More work needed to deliver full devolution, says Woodward

Politicians in the North have more work to do if they are to deliver full devolution to their constituents, Northern Secretary Shaun Woodward claimed today.

Politicians in the North have more work to do if they are to deliver full devolution to their constituents, Northern Secretary Shaun Woodward claimed today.

In his first speech to the Labour Party conference as Northern Secretary, Mr Woodward said the creation of a powersharing government in May headed by Ian Paisley and Martin McGuinness was an answer to the cynics in politics.

But with politicians in the North still facing a target date of next May for the transfer of policing and justice powers to Stormont, the minister urged politicians to complete the path to full devolution.

“The St Andrews Agreement was clear,” he said. “This is not an a la carte menu for devolution.

“The second, completing stage is as vital as the first. It must be done and it should be done – done because it is the right thing to do.

“Done, because what greater proof will there be to those who we ask to invest in the future of the children of Northern Ireland, than local politicians taking their own responsibility for law and order?”

Mr Woodward paid tribute to the work of former British Prime Minister Tony Blair, the late Mo Mowlam and his other predecessors as Northern Secretary Peter Mandelson, John Reid, Paul Murphy and Peter Hain in delivering devolution.

He told delegates in Bournemouth that Gordon Brown as British Prime Minister was as clear as Tony Blair about the importance of the North’s politicians completing their task.

With Sinn Féin now involved in policing, Mr Woodward said progress was already being made.

The symbolism of Sinn Féin leader Gerry Adams shaking hands with the PSNI’s Chief Constable Hugh Orde in public in west Belfast was, he argued, as powerful an image as Mr Paisley welcoming President Mary McAleese to the North earlier this month.

But while Woodward said the political process should look to a shared future for unionists and nationalists, it was equally important the North did not forget its bloody past.

“That is why we have asked Lord Eames and Denis Bradley to head up a Consultative Group to see whether we can find a consensus to deal with the past,” he said.

“It won’t be easy.

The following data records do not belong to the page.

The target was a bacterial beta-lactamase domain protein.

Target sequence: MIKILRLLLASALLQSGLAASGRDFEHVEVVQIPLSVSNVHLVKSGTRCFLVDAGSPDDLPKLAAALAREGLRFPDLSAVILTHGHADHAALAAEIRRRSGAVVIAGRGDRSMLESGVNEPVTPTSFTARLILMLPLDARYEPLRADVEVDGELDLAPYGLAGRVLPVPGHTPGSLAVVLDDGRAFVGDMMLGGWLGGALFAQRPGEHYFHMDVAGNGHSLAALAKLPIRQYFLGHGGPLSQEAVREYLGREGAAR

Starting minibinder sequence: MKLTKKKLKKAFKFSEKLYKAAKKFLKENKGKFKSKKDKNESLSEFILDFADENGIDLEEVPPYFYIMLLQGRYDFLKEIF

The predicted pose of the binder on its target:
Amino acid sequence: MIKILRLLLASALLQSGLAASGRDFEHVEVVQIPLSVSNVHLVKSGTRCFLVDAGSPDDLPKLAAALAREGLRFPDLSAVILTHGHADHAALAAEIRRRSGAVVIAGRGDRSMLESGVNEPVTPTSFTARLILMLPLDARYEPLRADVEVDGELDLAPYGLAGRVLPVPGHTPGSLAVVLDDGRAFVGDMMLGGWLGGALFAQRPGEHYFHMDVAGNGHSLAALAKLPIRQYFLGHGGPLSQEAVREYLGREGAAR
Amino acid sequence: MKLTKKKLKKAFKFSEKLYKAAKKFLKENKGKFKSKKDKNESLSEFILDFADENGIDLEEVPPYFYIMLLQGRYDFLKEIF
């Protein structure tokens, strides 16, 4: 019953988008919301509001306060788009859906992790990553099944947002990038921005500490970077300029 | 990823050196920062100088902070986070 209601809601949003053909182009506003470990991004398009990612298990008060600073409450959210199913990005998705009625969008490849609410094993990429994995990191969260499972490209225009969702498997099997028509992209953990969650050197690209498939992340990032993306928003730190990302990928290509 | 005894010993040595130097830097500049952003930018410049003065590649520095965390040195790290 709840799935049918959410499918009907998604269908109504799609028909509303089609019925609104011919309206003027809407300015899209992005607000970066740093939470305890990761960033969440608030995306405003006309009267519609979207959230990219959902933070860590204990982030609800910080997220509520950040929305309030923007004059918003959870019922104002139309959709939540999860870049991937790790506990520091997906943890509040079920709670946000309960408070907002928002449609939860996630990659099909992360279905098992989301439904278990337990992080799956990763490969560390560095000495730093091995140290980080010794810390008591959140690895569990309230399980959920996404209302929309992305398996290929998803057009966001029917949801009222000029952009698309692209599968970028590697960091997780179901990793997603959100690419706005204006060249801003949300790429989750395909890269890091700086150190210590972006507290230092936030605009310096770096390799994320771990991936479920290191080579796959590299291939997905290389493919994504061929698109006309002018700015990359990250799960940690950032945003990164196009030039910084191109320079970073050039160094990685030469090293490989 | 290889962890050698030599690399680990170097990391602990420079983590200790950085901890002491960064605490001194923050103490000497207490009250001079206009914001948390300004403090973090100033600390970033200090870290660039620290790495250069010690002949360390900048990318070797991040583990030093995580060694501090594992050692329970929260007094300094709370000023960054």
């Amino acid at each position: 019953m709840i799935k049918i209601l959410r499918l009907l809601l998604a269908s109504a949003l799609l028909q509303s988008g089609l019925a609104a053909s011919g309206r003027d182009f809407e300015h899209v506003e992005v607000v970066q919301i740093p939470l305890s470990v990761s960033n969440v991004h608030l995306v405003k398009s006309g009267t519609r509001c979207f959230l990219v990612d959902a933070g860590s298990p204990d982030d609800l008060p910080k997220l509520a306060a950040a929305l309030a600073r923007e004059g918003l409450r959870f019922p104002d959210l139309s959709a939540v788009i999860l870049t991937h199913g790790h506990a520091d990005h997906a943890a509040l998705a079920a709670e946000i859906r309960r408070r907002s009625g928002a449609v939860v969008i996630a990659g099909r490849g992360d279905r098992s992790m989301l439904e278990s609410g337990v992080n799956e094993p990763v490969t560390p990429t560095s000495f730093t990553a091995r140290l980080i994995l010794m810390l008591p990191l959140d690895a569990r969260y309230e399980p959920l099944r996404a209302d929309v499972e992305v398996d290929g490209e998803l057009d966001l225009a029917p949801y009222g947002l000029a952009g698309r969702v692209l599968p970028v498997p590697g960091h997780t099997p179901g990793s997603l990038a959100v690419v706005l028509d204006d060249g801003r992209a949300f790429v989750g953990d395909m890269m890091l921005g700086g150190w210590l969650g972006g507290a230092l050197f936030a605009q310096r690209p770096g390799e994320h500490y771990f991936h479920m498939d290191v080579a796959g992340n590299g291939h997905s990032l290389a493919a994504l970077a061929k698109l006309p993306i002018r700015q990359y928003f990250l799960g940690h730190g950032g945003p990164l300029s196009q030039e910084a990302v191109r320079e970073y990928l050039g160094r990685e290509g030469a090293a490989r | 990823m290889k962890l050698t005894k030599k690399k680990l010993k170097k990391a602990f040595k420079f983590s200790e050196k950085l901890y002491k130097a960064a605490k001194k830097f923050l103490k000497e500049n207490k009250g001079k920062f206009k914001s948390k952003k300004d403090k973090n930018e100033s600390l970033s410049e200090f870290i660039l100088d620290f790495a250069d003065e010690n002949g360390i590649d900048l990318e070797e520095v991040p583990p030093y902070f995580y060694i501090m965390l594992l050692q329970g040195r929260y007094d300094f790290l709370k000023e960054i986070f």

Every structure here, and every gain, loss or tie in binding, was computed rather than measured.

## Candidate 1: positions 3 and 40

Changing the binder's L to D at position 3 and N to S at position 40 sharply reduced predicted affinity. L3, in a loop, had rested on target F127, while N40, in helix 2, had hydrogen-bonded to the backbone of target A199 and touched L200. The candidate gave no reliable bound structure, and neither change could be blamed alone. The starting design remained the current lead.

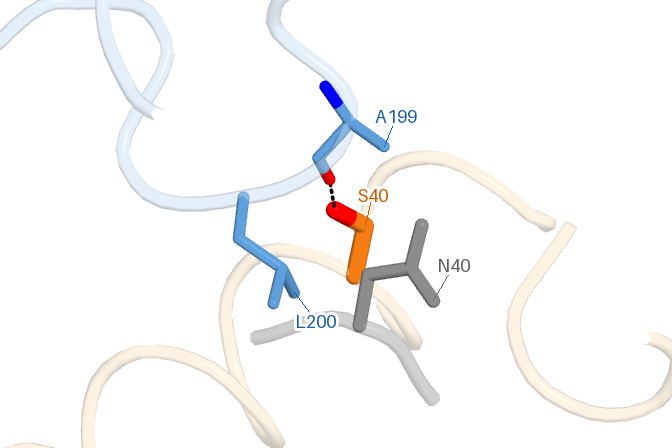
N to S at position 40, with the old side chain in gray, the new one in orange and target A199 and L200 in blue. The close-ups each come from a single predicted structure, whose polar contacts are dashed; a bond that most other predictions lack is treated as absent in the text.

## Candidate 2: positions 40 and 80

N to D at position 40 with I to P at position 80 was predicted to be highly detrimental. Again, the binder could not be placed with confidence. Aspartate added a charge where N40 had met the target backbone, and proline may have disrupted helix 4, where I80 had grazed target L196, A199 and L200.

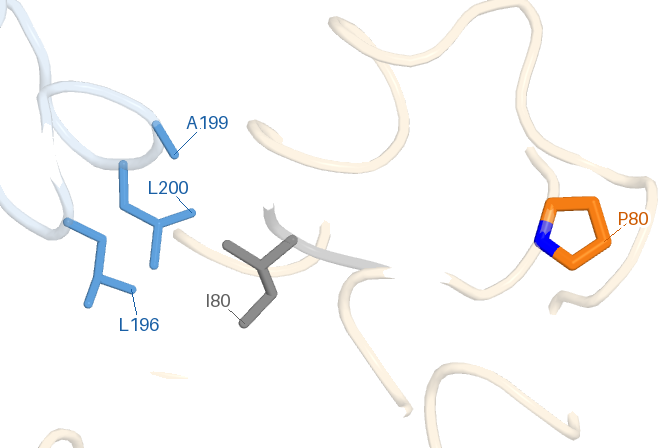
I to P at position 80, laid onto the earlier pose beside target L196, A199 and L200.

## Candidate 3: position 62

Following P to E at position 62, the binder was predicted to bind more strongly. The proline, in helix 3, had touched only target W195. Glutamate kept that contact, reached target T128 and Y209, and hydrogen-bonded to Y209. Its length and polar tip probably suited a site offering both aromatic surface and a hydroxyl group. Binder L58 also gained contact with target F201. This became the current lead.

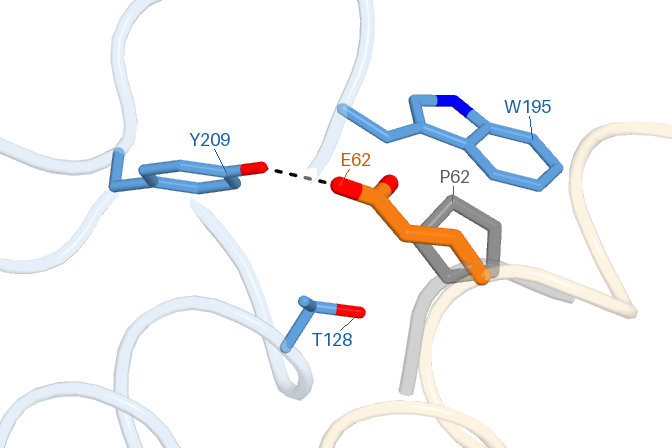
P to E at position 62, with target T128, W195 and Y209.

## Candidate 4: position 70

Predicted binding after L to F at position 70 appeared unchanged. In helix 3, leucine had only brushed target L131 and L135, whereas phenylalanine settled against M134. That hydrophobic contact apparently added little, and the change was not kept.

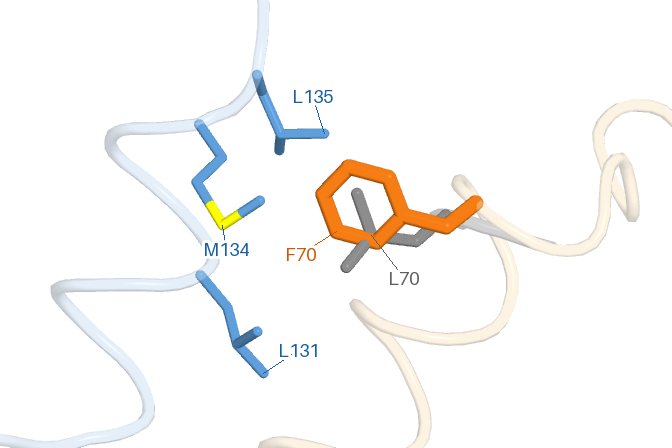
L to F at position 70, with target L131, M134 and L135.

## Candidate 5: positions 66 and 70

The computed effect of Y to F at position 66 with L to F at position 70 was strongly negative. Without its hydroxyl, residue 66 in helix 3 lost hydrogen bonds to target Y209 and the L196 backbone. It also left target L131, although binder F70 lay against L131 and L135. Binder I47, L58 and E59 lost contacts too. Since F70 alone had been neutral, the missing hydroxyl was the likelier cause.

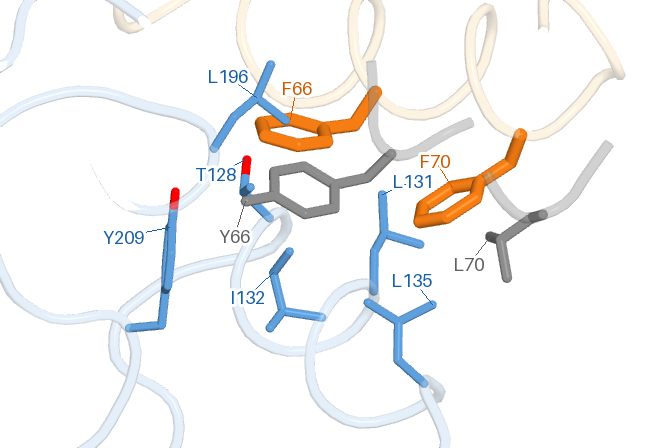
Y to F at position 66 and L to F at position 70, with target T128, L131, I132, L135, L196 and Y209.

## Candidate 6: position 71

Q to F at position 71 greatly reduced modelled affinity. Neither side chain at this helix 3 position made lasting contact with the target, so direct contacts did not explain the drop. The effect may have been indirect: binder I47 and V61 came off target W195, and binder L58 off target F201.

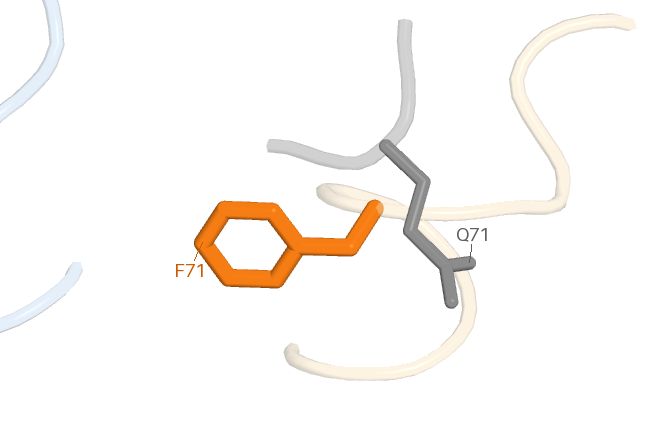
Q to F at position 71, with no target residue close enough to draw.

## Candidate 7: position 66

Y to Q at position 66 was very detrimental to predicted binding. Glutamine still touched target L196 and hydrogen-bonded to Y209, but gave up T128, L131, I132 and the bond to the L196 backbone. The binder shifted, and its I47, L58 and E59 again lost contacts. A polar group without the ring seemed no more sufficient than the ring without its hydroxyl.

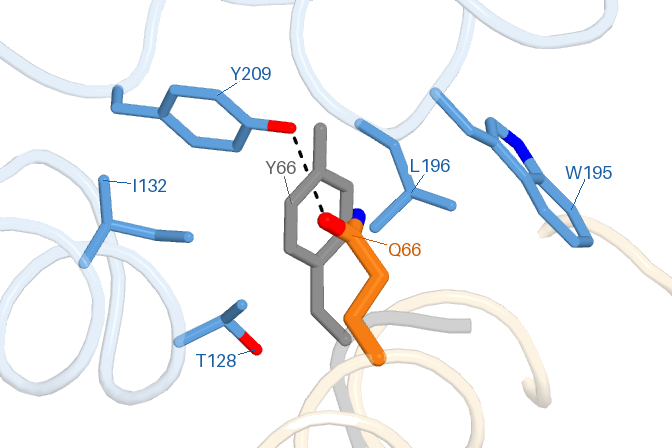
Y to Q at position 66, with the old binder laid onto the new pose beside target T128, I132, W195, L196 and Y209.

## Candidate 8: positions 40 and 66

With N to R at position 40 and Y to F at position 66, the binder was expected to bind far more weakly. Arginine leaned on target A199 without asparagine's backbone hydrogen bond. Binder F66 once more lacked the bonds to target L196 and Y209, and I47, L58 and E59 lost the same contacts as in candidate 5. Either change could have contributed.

But if we can find a consensus to create the Good Friday Agreement, it must be the cause of optimists to believe we can find one to ensure that Northern Ireland is not held in its past, but builds on its past.

“The story of Northern Ireland has indeed begun a new chapter. Perhaps even a new book.

“It is a story of leadership and hope. And perhaps there is no better proof, than the conference in Finland held just three weeks ago.

“Its purpose was to bring political leaders together to see what lessons might be drawn to help find a way forward in an area of terrible conflict.

“Among its delegates, Jeffrey Donaldson and Martin McGuiness – two politicians, once locked in seemingly irreconcilable conflict, working together to bring new hope not to Northern Ireland but to Iraq.”